From: Gray Wolf Recovery Coordinator, Helena, MT 10/08/99

Subject: Status of Gray Wolf Recovery, Week of 10/02-08, 1999

 

Monitoring

Packs in the Yellowstone, central Idaho, and NW Montana areas are in their normal home ranges.

In NW Montana, we had an excellent summer field season. Diane Boyd-Heger and Tom Meier did a great job. A special thanks to volunteers Keri Rodgers, Ed Heger, and Paul Frame for their assistance. This summer there were 31 captures that resulted in collaring 17 wolves, with no mortalities. Fifteen of those 17 are still on the air which makes for 26 radio-collared wolves being monitored in NW Montana. That’s about one third of the estimated population. Congratulations to everyone for a fine job.

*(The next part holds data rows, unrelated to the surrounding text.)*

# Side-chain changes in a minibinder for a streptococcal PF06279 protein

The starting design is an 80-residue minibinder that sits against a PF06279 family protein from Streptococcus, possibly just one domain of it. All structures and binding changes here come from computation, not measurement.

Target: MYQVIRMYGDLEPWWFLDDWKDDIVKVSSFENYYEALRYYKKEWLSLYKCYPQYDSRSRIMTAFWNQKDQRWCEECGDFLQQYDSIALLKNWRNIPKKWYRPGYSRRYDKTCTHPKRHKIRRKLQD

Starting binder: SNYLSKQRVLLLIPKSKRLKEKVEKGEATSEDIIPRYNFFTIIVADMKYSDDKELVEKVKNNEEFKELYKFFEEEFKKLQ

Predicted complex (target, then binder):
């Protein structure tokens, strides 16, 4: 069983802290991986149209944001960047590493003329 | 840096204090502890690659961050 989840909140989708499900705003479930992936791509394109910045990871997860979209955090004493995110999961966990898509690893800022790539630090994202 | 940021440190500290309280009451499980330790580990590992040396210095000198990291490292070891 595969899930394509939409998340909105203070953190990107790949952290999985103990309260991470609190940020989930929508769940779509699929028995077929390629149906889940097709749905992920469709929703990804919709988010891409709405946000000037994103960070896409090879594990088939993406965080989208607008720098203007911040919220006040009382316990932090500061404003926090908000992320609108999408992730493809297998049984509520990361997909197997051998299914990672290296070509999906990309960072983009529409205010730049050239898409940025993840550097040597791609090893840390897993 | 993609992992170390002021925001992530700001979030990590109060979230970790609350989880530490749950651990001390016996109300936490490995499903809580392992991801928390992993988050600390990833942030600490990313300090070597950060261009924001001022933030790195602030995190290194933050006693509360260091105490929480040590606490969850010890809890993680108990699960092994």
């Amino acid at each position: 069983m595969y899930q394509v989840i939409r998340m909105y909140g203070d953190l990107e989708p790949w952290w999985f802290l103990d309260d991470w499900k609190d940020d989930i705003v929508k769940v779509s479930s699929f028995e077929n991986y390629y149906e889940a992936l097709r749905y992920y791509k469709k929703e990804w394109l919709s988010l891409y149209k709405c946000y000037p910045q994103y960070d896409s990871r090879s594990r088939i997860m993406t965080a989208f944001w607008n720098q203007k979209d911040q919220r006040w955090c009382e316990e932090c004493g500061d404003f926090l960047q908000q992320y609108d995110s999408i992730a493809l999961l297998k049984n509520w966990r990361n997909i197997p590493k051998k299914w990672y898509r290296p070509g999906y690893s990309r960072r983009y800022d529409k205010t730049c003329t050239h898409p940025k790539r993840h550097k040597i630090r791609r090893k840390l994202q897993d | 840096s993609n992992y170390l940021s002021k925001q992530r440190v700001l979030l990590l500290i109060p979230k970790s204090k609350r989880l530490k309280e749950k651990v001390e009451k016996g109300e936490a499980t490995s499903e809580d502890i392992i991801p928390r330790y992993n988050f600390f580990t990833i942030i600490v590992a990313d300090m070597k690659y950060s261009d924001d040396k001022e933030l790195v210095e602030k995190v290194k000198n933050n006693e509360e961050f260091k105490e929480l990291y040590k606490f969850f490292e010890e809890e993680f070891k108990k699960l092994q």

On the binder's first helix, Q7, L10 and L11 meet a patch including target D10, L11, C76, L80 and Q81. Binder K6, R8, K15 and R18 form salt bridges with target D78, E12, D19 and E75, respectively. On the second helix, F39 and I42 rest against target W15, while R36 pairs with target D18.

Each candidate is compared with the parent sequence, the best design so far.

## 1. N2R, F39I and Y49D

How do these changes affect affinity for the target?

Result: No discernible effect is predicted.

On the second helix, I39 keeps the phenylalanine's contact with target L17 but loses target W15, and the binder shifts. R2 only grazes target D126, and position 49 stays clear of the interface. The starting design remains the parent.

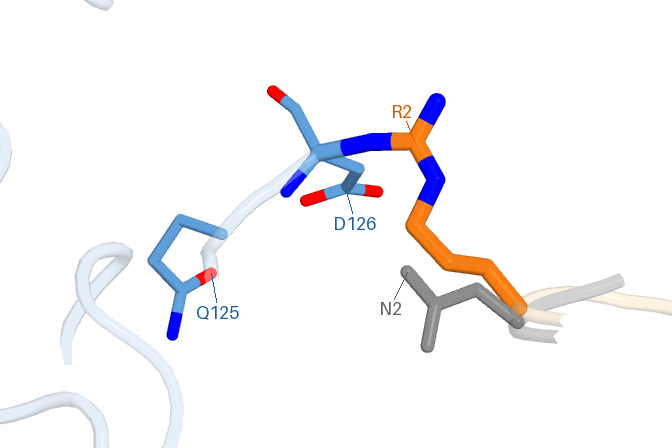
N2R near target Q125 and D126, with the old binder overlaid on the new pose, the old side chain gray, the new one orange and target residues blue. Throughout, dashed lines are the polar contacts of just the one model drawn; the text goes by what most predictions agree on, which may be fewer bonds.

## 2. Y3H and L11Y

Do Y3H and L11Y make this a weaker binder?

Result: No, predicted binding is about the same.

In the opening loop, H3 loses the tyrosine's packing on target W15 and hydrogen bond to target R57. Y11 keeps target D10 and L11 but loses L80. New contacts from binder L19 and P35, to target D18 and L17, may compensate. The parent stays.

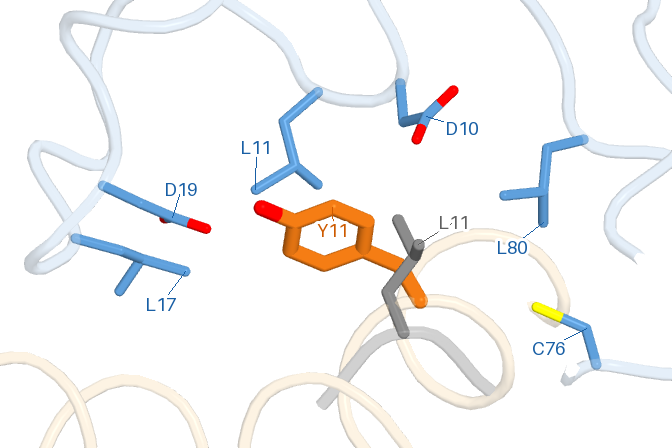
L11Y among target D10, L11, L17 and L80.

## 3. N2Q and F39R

WS helped Service biologists look for wolves in the Lincoln, MT area. A couple of wolves that appeared to have at least one pup with them killed a sheep herding dog in that area several weeks ago. If any recent activity is located trapping and radio-collaring will be attempted.

Research

Nothing new to report.

Control

Jimenez and Cox met with Dr. John Shivik (USDA Wildlife Services) near Jackson to test a prototype radio signal activated siren device. Speaker attachments can reach way out there and "music" included helicopters, gunshots, human activity and vehicles, and hopefully Star-Spangled Banner by J. Hendricks. The device worked great but John commented that this type of device wouldn’t work except in confined areas, much smaller than the several hundred acre horse pasture they were evaluating. The rancher was provided a receiver after the wolf first reportedly chased horses and hasn’t heard any wolves or had any more problems.

The Sheep Mountain pack killed a calf on Sunday afternoon and the depredation was confirmed on Monday by WS. The rancher did all the right things and quickly reported the carcass. On Wednesday the 6th, WS removed 3 uncollared pack members, as instructed by the Service. Several wolves were jumped off the calf carcass. After the helicopter arrived and a tough chase through timber, 3 were killed. Unfortunately the 2 females and male were all young of the year. Hopefully disturbing the pack and removing some of the food demands and the killing rate by adults may resolve the problem. This time of year pups are approaching 70lbs and are easily confused with adults. However, livestock have been reportedly chased since then and additional control of an adult male that was with the depredating group may be implemented. The alpha female and other pack members were about 25 miles away when the control action was conducted.

A rancher reported that a black wolf had about 25 of his horses (mixed yearlings and adults) backed up against a cliff face and that some friends ran the wolf off. This occurred near Dailey Lake, in the Sheep Mountain pack territory and no horses were injured. This incident happened about 3 hours after the 3 wolves were shot in the Sheep Mountain pack.

The rancher who received permit to shoot depredating wolves on his ranch in Wyoming has reportedly not seen any wolves on ranch property or found any suspected wolf-caused depredations.

Information and education and law enforcement

Fontaine and Dave Nelson (WS) gave presentations to about 20 advanced science students at Capital High School this week.

Jimenez and Cox spent several days contacting hunters in the Dubois and Cody areas to ask for their assistance to report wolf sightings and to remind them to "be sure of their target" before shooting any coyotes. Grand Teton National Park provided wolf information to all hunters that had permits to assist the Park with the elk reduction program.

Wyoming Special agents continue to travel the back-country south and east of Yellowstone National Park, contacting guides and hunters about bear and wolf issues.

Two Dutch biologists, Marcel Huijer and Edgar van der Grift visited Helena and Yellowstone to learn about the wolf program and large predator management. Large predators such as wolves and brown bears were eliminated from Holland about 400-500 years ago.